== Dataset entries ==
◆ ◆ ◆ ◆

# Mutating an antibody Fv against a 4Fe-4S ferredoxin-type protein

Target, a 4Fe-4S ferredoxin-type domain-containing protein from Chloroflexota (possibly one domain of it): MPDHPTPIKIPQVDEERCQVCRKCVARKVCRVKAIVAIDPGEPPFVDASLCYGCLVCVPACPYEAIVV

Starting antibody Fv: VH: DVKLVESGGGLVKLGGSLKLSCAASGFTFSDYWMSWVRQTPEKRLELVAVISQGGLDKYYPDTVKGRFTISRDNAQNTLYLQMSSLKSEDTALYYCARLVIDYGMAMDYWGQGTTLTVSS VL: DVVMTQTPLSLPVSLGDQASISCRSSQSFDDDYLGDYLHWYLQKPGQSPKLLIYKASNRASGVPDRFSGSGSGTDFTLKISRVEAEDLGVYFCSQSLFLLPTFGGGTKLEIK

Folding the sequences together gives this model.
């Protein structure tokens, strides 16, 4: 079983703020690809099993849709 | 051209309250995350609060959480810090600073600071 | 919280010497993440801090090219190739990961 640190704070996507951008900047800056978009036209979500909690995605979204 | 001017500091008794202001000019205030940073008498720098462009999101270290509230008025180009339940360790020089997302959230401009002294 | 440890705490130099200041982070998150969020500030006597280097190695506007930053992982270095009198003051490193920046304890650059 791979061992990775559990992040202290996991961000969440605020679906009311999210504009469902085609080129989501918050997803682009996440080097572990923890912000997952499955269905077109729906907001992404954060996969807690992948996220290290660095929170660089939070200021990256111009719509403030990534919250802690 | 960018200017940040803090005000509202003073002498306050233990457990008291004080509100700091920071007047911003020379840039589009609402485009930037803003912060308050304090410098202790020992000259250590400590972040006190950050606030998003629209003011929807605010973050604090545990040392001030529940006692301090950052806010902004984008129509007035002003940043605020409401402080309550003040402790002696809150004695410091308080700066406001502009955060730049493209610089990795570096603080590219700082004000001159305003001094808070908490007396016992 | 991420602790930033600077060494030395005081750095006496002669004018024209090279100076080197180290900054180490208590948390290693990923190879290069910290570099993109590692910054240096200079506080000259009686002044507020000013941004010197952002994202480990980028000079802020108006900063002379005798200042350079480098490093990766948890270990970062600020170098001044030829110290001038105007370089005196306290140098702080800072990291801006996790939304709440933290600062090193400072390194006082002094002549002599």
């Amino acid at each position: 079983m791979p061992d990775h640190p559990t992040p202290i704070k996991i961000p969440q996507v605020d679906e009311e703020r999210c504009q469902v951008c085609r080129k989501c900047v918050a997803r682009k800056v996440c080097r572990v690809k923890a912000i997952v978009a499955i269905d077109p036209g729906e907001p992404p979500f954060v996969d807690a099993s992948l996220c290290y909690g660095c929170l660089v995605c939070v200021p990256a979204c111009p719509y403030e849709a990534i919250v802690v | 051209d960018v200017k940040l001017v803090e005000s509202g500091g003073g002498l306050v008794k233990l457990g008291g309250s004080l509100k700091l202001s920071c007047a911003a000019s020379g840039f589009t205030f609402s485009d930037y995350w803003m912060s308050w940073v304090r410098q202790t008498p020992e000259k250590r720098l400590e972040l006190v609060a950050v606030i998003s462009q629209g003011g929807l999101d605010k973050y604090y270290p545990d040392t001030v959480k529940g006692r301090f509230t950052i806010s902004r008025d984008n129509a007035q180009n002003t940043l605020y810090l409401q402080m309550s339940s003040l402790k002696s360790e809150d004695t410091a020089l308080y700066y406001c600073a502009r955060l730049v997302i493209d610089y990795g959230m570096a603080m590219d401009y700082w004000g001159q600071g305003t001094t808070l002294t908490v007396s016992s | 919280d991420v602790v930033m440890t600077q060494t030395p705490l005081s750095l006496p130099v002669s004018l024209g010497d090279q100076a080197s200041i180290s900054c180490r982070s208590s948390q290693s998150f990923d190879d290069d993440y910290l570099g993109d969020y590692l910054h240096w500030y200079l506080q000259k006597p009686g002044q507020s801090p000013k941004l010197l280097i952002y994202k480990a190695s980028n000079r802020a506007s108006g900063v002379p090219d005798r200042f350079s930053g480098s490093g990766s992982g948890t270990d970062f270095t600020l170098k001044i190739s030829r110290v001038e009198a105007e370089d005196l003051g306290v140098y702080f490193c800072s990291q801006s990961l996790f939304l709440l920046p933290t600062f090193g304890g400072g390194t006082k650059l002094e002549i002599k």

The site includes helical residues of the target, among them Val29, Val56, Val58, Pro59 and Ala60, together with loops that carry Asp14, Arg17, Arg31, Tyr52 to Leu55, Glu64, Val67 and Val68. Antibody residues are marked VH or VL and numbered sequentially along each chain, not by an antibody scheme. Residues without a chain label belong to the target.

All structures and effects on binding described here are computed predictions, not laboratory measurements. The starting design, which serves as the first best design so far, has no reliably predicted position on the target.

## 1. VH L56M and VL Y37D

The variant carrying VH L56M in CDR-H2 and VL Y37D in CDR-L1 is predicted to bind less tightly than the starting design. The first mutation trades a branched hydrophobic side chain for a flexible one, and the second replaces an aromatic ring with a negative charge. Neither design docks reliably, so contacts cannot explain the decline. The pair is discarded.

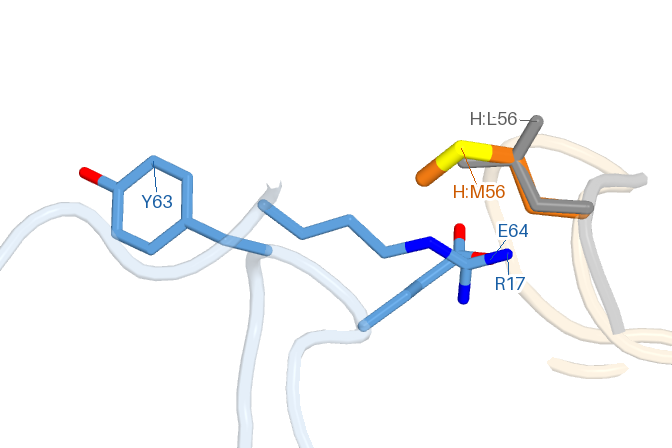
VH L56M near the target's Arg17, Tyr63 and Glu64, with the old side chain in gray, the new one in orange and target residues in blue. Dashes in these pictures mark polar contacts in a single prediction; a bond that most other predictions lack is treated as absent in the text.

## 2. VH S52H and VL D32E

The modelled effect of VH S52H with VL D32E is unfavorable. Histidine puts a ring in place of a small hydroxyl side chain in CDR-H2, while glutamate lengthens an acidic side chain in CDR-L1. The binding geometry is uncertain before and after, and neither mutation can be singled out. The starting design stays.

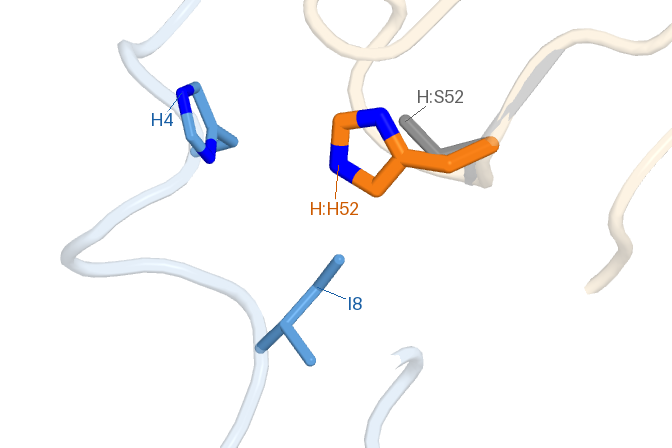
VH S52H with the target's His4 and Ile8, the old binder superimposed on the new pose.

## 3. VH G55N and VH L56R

◆ ◆ ◆ ◆

Of all the entries above, output exactly the lines between the one holding "Target, a 4Fe-4S" and the one holding "Folding the sequences", inclusive.

Target, a 4Fe-4S ferredoxin-type domain-containing protein from Chloroflexota (possibly one domain of it): MPDHPTPIKIPQVDEERCQVCRKCVARKVCRVKAIVAIDPGEPPFVDASLCYGCLVCVPACPYEAIVV

Starting antibody Fv: VH: DVKLVESGGGLVKLGGSLKLSCAASGFTFSDYWMSWVRQTPEKRLELVAVISQGGLDKYYPDTVKGRFTISRDNAQNTLYLQMSSLKSEDTALYYCARLVIDYGMAMDYWGQGTTLTVSS VL: DVVMTQTPLSLPVSLGDQASISCRSSQSFDDDYLGDYLHWYLQKPGQSPKLLIYKASNRASGVPDRFSGSGSGTDFTLKISRVEAEDLGVYFCSQSLFLLPTFGGGTKLEIK

Folding the sequences together gives this model.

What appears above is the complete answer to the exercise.